Task details: Give back the lines below verbatim, omitting all pictures.

Records for the exercise:
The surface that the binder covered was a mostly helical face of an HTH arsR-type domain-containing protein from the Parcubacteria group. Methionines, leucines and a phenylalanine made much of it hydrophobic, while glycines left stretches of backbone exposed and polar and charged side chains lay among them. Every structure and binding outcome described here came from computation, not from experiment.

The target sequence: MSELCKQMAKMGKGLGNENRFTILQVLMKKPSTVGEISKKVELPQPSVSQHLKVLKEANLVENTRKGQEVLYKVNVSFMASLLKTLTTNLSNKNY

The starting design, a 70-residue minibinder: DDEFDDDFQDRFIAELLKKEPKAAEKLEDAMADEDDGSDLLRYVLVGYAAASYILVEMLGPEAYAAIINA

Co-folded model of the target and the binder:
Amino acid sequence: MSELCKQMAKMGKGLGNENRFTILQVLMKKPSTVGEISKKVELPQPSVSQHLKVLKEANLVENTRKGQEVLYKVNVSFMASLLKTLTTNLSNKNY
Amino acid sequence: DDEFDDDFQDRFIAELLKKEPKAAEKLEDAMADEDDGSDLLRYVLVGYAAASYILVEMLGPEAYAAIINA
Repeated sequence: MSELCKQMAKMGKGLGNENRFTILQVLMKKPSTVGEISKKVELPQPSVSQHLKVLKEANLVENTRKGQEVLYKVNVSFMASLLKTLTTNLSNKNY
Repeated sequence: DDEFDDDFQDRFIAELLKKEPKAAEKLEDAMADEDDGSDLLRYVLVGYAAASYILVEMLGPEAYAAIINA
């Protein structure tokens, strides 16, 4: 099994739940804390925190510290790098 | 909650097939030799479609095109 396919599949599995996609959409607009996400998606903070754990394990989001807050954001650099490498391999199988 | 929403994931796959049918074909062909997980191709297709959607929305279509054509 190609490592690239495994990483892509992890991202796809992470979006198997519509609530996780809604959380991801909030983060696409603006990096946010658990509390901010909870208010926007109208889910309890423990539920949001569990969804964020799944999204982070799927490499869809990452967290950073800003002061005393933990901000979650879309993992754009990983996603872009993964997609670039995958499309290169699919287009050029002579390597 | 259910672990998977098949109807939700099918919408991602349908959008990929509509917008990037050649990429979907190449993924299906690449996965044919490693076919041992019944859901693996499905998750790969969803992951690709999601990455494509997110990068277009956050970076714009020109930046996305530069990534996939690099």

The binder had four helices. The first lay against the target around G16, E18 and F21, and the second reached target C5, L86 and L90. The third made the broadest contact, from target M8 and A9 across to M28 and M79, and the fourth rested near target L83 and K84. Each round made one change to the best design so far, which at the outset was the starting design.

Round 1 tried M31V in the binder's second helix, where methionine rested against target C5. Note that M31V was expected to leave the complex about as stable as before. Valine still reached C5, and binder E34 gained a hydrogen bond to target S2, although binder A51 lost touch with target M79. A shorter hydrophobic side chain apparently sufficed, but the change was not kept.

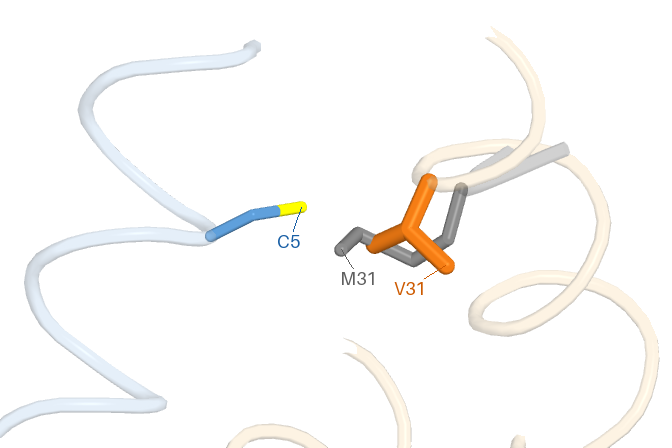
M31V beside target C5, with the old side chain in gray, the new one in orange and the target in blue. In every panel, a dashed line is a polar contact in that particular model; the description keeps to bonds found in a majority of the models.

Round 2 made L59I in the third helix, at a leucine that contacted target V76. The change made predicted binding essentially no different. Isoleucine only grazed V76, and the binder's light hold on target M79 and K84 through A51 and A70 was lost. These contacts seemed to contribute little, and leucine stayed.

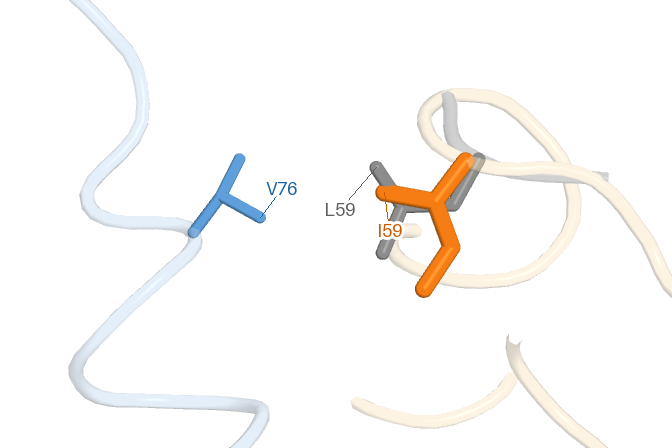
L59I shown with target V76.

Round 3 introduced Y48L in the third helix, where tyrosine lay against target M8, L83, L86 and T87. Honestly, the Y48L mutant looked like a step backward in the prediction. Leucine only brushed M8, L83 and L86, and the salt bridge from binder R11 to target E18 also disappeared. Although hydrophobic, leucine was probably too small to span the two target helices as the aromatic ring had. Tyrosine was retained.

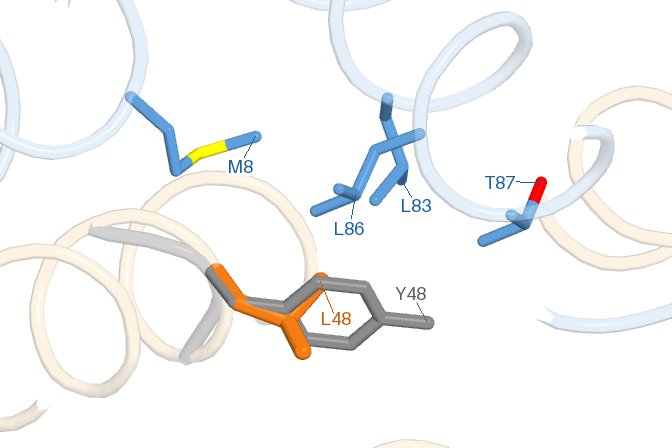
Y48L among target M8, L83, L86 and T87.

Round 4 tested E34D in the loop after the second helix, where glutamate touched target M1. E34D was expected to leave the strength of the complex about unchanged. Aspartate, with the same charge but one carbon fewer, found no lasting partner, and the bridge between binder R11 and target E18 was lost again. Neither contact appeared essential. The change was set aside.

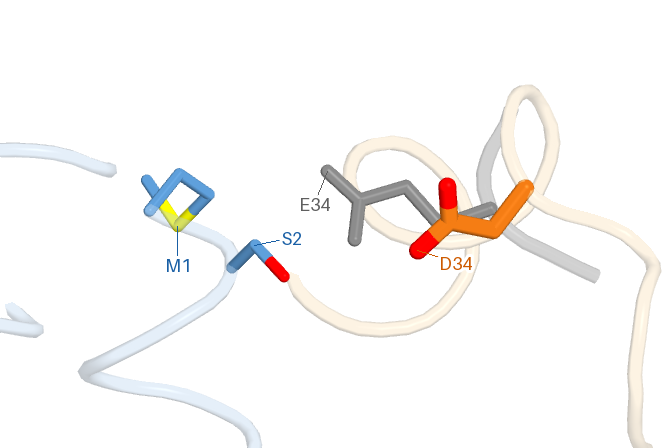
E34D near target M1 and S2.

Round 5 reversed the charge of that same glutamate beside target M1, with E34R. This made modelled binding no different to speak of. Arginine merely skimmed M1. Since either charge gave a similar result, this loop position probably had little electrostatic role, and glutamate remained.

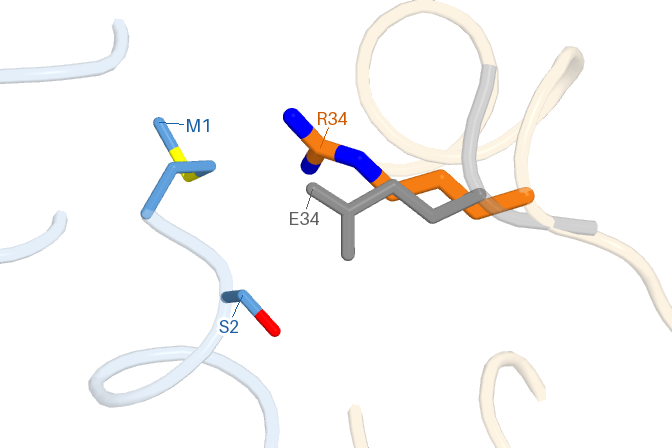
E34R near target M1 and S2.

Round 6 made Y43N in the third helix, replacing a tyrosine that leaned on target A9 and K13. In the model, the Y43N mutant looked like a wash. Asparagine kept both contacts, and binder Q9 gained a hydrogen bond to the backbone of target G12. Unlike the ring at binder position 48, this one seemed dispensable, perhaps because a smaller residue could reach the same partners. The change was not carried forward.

Result for this exercise:
The surface that the binder covered was a mostly helical face of an HTH arsR-type domain-containing protein from the Parcubacteria group. Methionines, leucines and a phenylalanine made much of it hydrophobic, while glycines left stretches of backbone exposed and polar and charged side chains lay among them. Every structure and binding outcome described here came from computation, not from experiment.

The target sequence: MSELCKQMAKMGKGLGNENRFTILQVLMKKPSTVGEISKKVELPQPSVSQHLKVLKEANLVENTRKGQEVLYKVNVSFMASLLKTLTTNLSNKNY

The starting design, a 70-residue minibinder: DDEFDDDFQDRFIAELLKKEPKAAEKLEDAMADEDDGSDLLRYVLVGYAAASYILVEMLGPEAYAAIINA

Co-folded model of the target and the binder:
Amino acid sequence: MSELCKQMAKMGKGLGNENRFTILQVLMKKPSTVGEISKKVELPQPSVSQHLKVLKEANLVENTRKGQEVLYKVNVSFMASLLKTLTTNLSNKNY
Amino acid sequence: DDEFDDDFQDRFIAELLKKEPKAAEKLEDAMADEDDGSDLLRYVLVGYAAASYILVEMLGPEAYAAIINA
Repeated sequence: MSELCKQMAKMGKGLGNENRFTILQVLMKKPSTVGEISKKVELPQPSVSQHLKVLKEANLVENTRKGQEVLYKVNVSFMASLLKTLTTNLSNKNY
Repeated sequence: DDEFDDDFQDRFIAELLKKEPKAAEKLEDAMADEDDGSDLLRYVLVGYAAASYILVEMLGPEAYAAIINA
């Protein structure tokens, strides 16, 4: 099994739940804390925190510290790098 | 909650097939030799479609095109 396919599949599995996609959409607009996400998606903070754990394990989001807050954001650099490498391999199988 | 929403994931796959049918074909062909997980191709297709959607929305279509054509 190609490592690239495994990483892509992890991202796809992470979006198997519509609530996780809604959380991801909030983060696409603006990096946010658990509390901010909870208010926007109208889910309890423990539920949001569990969804964020799944999204982070799927490499869809990452967290950073800003002061005393933990901000979650879309993992754009990983996603872009993964997609670039995958499309290169699919287009050029002579390597 | 259910672990998977098949109807939700099918919408991602349908959008990929509509917008990037050649990429979907190449993924299906690449996965044919490693076919041992019944859901693996499905998750790969969803992951690709999601990455494509997110990068277009956050970076714009020109930046996305530069990534996939690099």

The binder had four helices. The first lay against the target around G16, E18 and F21, and the second reached target C5, L86 and L90. The third made the broadest contact, from target M8 and A9 across to M28 and M79, and the fourth rested near target L83 and K84. Each round made one change to the best design so far, which at the outset was the starting design.

Round 1 tried M31V in the binder's second helix, where methionine rested against target C5. Note that M31V was expected to leave the complex about as stable as before. Valine still reached C5, and binder E34 gained a hydrogen bond to target S2, although binder A51 lost touch with target M79. A shorter hydrophobic side chain apparently sufficed, but the change was not kept.

M31V beside target C5, with the old side chain in gray, the new one in orange and the target in blue. In every panel, a dashed line is a polar contact in that particular model; the description keeps to bonds found in a majority of the models.

Round 2 made L59I in the third helix, at a leucine that contacted target V76. The change made predicted binding essentially no different. Isoleucine only grazed V76, and the binder's light hold on target M79 and K84 through A51 and A70 was lost. These contacts seemed to contribute little, and leucine stayed.

L59I shown with target V76.

Round 3 introduced Y48L in the third helix, where tyrosine lay against target M8, L83, L86 and T87. Honestly, the Y48L mutant looked like a step backward in the prediction. Leucine only brushed M8, L83 and L86, and the salt bridge from binder R11 to target E18 also disappeared. Although hydrophobic, leucine was probably too small to span the two target helices as the aromatic ring had. Tyrosine was retained.

Y48L among target M8, L83, L86 and T87.

Round 4 tested E34D in the loop after the second helix, where glutamate touched target M1. E34D was expected to leave the strength of the complex about unchanged. Aspartate, with the same charge but one carbon fewer, found no lasting partner, and the bridge between binder R11 and target E18 was lost again. Neither contact appeared essential. The change was set aside.

E34D near target M1 and S2.

Round 5 reversed the charge of that same glutamate beside target M1, with E34R. This made modelled binding no different to speak of. Arginine merely skimmed M1. Since either charge gave a similar result, this loop position probably had little electrostatic role, and glutamate remained.

E34R near target M1 and S2.

Round 6 made Y43N in the third helix, replacing a tyrosine that leaned on target A9 and K13. In the model, the Y43N mutant looked like a wash. Asparagine kept both contacts, and binder Q9 gained a hydrogen bond to the backbone of target G12. Unlike the ring at binder position 48, this one seemed dispensable, perhaps because a smaller residue could reach the same partners. The change was not carried forward.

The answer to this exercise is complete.